The tribunal had chosen to apply the “simplified approach” to her pension loss, which was upheld by the EAT. The claimant contended the “substantial loss approach” should be used. The Court of Appeal agreed with the claimant, ruling that the tribunal had misdirected itself with regard to its reasons for preferring the simplified approach, and that if it had directed itself in a proper manner the only conclusion open to it on the facts was that it should have adopted the substantial loss approach. This situation arose because the claimant had been in employment with the Trust for a considerable time, and had not been looking to move employment given her specialist skills. Additionally, the tribunal had found that although the claimant would be likely to find alternative employment, she would suffer losses up to retirement in respect of pension rights, particularly through the loss of a final salary pension.

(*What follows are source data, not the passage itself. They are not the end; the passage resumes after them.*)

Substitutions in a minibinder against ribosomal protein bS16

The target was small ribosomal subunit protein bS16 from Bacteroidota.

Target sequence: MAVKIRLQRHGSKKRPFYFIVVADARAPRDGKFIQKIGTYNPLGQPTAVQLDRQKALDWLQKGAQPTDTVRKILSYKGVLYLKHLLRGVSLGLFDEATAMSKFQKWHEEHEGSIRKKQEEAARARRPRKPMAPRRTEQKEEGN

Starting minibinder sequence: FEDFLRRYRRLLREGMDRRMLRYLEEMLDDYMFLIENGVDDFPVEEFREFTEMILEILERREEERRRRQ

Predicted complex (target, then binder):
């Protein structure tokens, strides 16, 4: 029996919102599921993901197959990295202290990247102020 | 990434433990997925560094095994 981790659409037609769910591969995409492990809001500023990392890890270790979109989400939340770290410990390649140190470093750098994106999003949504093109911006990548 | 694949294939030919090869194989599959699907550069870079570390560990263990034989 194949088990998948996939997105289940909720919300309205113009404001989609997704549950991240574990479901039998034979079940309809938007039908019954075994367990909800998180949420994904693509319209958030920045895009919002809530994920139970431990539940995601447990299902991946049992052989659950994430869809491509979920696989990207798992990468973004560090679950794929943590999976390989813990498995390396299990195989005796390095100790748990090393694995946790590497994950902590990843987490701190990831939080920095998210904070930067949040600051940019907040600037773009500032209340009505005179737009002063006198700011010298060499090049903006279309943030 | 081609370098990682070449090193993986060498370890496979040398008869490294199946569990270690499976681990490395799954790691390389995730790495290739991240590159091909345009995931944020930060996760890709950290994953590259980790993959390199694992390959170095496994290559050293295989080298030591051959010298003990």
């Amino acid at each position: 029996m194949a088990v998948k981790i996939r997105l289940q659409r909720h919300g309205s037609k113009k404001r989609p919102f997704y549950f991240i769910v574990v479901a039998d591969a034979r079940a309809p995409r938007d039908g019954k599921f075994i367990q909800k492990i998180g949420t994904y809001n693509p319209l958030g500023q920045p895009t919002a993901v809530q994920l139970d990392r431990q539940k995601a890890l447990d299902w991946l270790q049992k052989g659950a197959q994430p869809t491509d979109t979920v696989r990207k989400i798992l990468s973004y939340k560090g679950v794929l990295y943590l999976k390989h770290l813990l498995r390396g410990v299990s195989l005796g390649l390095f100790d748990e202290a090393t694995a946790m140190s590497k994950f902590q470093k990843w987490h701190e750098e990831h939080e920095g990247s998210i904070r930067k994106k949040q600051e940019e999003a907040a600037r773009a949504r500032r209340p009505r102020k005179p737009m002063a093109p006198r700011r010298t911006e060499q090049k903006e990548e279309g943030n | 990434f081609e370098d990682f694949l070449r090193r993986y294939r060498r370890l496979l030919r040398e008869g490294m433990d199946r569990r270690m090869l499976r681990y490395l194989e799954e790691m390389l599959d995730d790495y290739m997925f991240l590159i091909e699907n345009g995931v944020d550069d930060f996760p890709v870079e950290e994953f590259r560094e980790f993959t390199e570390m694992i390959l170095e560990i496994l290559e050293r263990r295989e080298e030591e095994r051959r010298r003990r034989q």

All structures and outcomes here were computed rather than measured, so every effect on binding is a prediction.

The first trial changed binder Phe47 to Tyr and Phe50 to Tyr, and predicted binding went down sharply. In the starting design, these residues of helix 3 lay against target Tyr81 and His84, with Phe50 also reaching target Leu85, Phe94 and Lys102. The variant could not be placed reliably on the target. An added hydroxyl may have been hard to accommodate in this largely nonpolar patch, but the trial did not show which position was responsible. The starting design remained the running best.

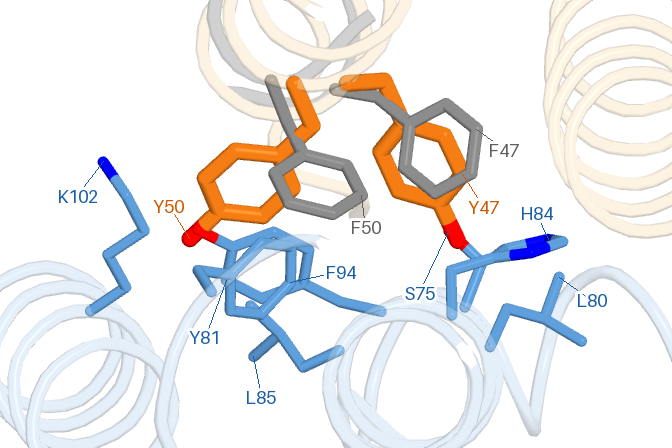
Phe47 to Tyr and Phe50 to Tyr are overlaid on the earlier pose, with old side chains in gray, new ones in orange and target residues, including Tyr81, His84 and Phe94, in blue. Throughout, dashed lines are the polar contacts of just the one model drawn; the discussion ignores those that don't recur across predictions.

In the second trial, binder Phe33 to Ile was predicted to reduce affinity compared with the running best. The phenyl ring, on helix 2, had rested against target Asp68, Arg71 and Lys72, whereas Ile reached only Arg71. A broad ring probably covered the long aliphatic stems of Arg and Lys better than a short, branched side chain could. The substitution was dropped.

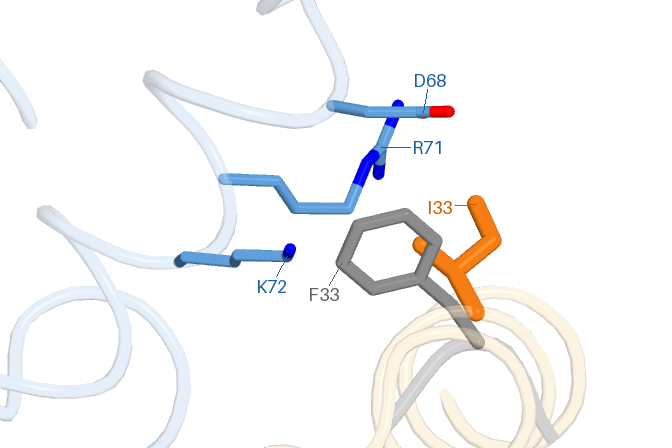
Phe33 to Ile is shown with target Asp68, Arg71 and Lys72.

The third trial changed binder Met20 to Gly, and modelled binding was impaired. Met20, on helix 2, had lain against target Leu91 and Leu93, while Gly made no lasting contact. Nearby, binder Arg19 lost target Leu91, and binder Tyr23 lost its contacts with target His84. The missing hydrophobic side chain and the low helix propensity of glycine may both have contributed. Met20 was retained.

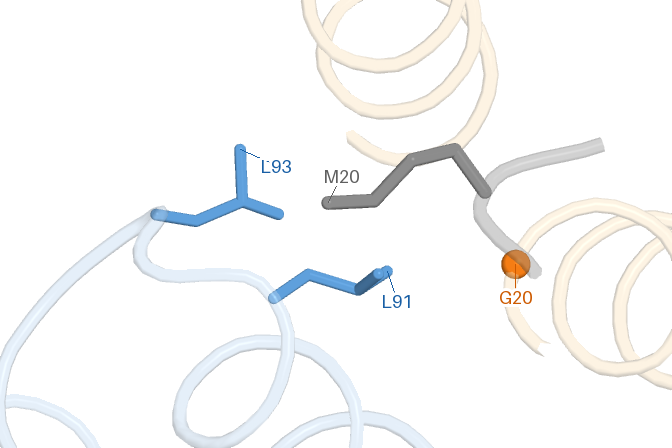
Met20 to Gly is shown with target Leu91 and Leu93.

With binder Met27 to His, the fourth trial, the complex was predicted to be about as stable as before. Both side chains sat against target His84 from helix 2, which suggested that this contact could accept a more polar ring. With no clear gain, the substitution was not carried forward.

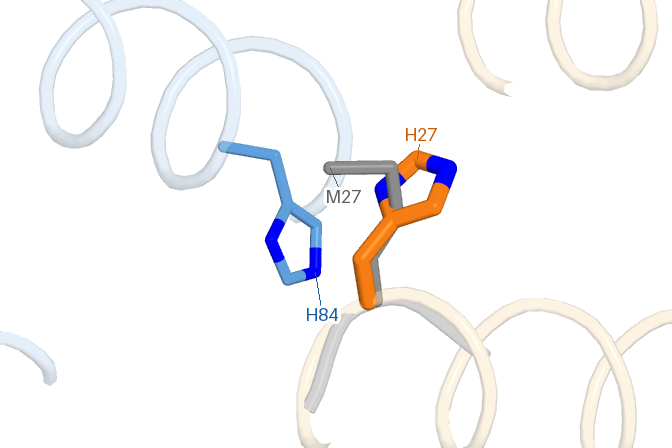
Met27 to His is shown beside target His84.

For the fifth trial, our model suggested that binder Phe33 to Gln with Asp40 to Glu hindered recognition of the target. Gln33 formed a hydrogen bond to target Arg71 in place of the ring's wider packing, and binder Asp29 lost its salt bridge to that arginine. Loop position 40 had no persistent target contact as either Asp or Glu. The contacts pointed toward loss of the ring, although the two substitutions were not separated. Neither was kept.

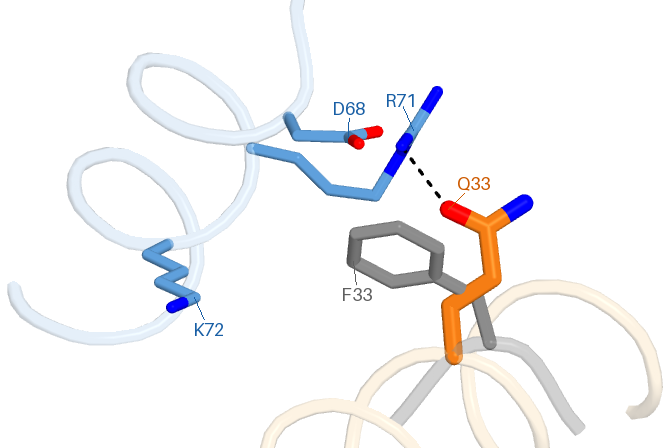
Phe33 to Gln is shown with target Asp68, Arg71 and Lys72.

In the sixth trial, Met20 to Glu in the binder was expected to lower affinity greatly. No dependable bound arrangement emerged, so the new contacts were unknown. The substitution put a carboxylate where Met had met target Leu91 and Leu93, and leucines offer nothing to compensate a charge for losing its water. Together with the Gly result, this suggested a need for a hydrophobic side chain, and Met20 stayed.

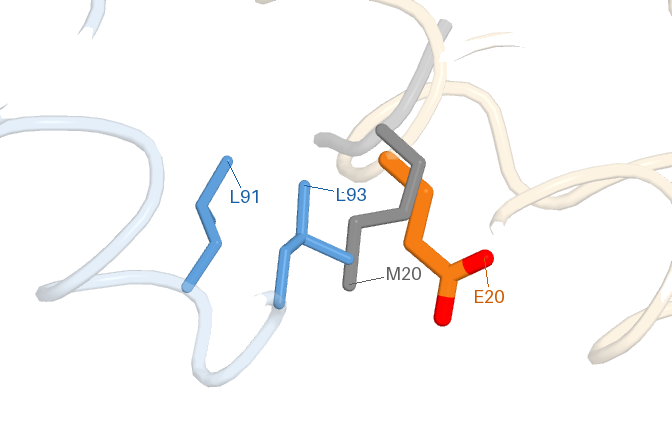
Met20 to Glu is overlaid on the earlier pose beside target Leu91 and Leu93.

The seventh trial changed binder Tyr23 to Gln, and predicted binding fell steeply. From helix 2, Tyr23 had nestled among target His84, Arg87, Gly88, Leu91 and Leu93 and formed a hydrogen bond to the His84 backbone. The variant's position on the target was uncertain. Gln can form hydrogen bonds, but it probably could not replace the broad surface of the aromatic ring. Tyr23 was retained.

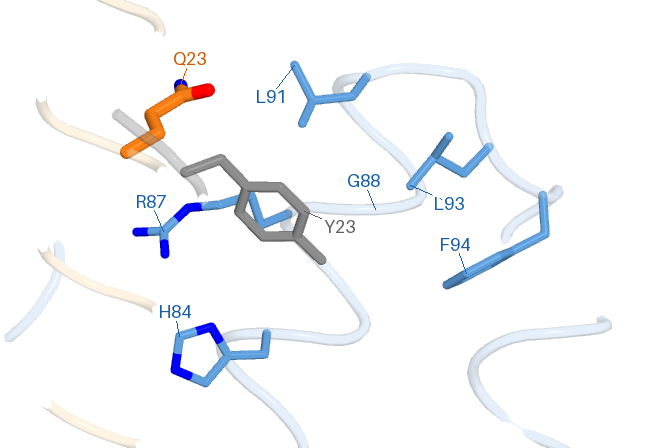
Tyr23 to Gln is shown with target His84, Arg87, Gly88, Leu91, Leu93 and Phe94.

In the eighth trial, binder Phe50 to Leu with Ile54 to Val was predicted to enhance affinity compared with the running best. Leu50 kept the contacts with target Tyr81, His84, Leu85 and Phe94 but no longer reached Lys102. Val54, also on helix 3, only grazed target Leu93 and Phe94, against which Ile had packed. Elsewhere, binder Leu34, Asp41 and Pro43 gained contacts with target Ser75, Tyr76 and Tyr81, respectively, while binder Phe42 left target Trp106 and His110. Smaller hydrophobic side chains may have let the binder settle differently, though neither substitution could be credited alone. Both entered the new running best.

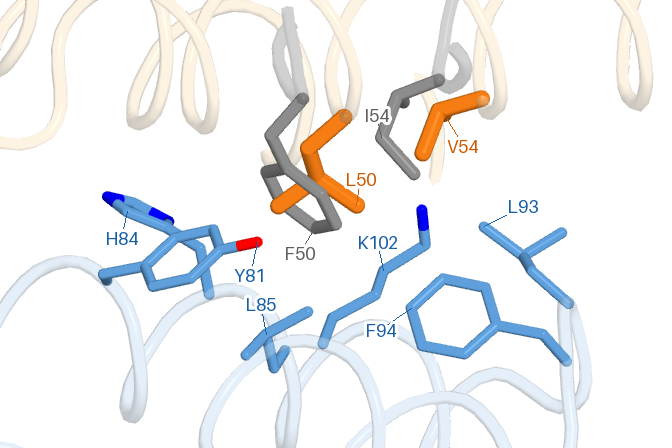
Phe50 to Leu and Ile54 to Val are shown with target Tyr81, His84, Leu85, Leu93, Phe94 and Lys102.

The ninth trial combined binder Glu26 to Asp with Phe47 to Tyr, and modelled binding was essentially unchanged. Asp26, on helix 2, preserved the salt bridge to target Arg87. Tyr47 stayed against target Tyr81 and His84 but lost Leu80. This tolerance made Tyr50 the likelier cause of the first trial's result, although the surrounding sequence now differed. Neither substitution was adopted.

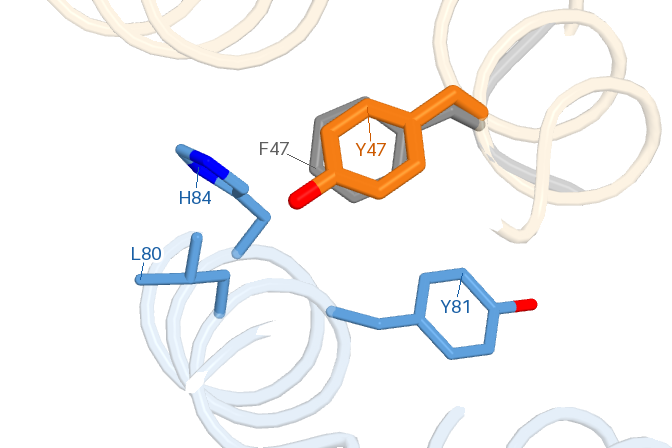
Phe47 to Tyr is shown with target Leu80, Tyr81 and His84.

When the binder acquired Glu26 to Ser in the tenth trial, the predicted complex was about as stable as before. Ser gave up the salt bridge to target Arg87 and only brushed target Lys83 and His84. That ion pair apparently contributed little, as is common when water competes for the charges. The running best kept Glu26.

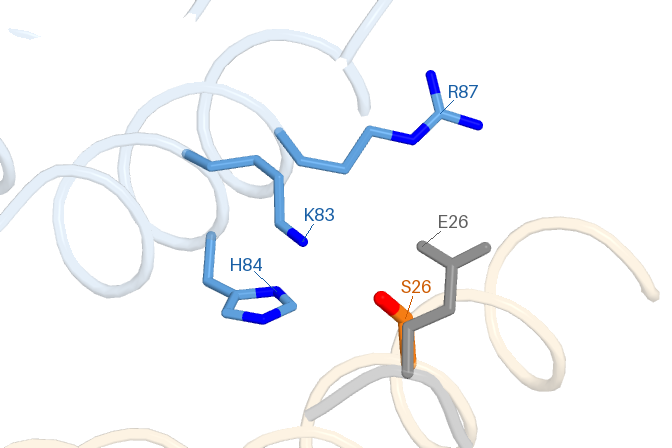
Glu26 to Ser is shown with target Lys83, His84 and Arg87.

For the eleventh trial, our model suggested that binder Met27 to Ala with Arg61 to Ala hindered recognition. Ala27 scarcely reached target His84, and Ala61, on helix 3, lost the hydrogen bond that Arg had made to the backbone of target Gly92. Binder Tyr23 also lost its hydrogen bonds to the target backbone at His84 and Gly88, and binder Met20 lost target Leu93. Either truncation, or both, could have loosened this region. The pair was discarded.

Lord Justice Underhill noted the guidance used for such calculations has no statutory force and suggested its application needs to be "considered critically" given that more than a decade has passed since the current version was produced and there have been substantial changes in pensions law over that period.

Although the facts of this case are quite specific, the case is noteworthy for three reasons in particular.

  1. It may suggest that the substantial loss approach could become more widely used, due to the current shortage of alternative final salary pension schemes available to claimants who can show that they were likely to have remained in their employment (and would have access to a final salary scheme) until retirement had it not been for their unfair dismissal.
  2. It clarifies that an employee's age is not a definitive indicator that the simplified approach method is appropriate to use, all of the facts are important.
  3. Finally, if the case involves discrimination or whistle-blowing, the award for pension loss could be very significant, particularly where the employee was a high earner, because the statutory cap on compensation does not apply to these claims.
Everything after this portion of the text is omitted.